第三十二話「オーラス、英雄の資格:前半」
二度目の精霊強化は光と闇の精霊愚者火に向けられた。
元は鬼火を意味し、自我なく浮遊する光と闇を有する精霊だ。
腹を抉るような轟音が近づく中、甲斐田メフィストはイグニスの強化を優先する。
前線の防波堤が崩壊しては戦闘自体の混乱を招く。そうした判断だろう。
そして彼は狂気の聖典を開き、
『終ワセラヨウカ……精霊強化――大自在天』
メフィストと化し手に入れた秘術を――叩き込む。
汚された聖典が術者に強い衝撃をもたらすが、構ってはいられない。
すぐさま――暴風のような吐息が届く距離、目と鼻の先にいるダークグリーンのヒュドラ、臙脂色、ワインレッドの皮膚を持つドラゴンに対しスネークバインドを放つ。
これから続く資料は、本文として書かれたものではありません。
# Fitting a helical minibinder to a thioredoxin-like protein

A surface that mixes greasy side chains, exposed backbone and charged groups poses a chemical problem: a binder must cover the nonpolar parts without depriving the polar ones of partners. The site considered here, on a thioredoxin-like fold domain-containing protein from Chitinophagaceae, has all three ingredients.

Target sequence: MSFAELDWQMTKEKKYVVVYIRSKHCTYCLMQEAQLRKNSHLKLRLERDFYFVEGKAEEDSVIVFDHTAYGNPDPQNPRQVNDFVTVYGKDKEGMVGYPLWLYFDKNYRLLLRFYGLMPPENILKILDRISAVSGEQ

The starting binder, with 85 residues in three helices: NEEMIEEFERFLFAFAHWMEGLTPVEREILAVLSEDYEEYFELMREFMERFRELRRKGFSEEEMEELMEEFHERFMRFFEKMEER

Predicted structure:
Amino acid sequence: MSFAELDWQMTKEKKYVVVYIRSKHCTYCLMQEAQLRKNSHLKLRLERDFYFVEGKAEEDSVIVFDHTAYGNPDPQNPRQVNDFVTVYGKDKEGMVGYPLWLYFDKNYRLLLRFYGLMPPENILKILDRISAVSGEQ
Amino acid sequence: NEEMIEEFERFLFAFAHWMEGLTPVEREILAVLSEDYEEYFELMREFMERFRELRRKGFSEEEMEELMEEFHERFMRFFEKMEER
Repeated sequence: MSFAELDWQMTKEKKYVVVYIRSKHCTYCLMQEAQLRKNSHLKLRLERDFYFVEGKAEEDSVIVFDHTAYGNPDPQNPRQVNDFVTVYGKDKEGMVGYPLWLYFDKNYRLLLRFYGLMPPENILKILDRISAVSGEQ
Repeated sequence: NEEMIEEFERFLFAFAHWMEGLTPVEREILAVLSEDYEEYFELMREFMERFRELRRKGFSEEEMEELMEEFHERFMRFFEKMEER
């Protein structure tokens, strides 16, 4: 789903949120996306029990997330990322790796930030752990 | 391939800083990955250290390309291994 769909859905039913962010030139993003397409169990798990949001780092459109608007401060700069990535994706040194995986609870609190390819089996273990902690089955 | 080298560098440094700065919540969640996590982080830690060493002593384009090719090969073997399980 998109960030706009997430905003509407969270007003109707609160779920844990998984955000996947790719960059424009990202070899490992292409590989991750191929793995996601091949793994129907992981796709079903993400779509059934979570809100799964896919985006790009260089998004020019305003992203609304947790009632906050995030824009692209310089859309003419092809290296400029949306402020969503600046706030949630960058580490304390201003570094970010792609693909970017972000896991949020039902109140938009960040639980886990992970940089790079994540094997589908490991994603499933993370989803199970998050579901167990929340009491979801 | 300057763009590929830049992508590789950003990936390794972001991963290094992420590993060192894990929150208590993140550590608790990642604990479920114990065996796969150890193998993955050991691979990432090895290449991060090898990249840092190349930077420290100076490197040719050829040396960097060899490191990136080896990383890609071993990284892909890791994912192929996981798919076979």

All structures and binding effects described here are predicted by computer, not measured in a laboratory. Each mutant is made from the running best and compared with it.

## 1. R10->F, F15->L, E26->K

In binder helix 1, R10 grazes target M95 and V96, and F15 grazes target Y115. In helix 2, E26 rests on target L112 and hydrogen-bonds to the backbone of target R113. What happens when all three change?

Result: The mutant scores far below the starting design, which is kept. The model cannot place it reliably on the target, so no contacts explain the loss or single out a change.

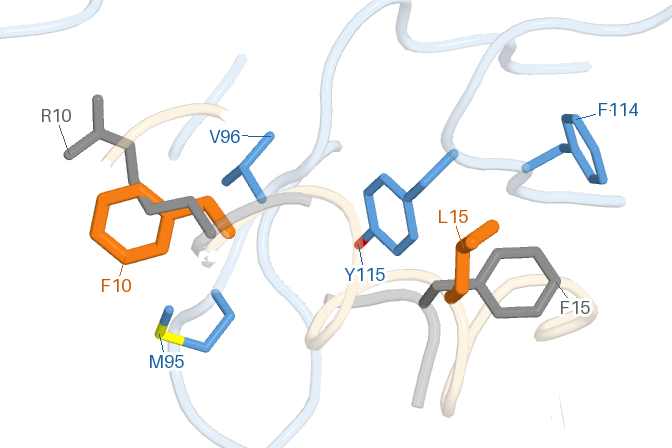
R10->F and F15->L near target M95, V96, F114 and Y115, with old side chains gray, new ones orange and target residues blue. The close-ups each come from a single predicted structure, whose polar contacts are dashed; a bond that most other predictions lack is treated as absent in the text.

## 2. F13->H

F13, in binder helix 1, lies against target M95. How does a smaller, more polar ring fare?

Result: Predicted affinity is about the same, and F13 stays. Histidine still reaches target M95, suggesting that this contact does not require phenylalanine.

気休め程度の足止め、後方に一つ跳び甲斐田メフィストは聖典を開いたまま――哂う。
――衝突。
メフィストの魔法攻撃、さらに特殊スキル「爆散」、激突により空気が破裂するような炸裂音、衝突の衝撃による轟音、魔法攻撃が雷鳴の如く眩しく光り派手なエフェクトが起きる。
再び衝突――。
さらに衝突すると粉塵が巻き起こり視界が霞む。
映像からはもう、三つの影しか見て取ることが出来ない。
だが、衝突は繰り返される。
何度も、何度も――。
幾度衝突を繰り返したのか、不意に粉塵の中から後退する人影が姿が見えた。
甲斐田メフィストが耐えかねるように中心から脱出したのだ。
だが、舞い散る粉塵の端に後退したメフィストを二体のドラゴンが追撃する。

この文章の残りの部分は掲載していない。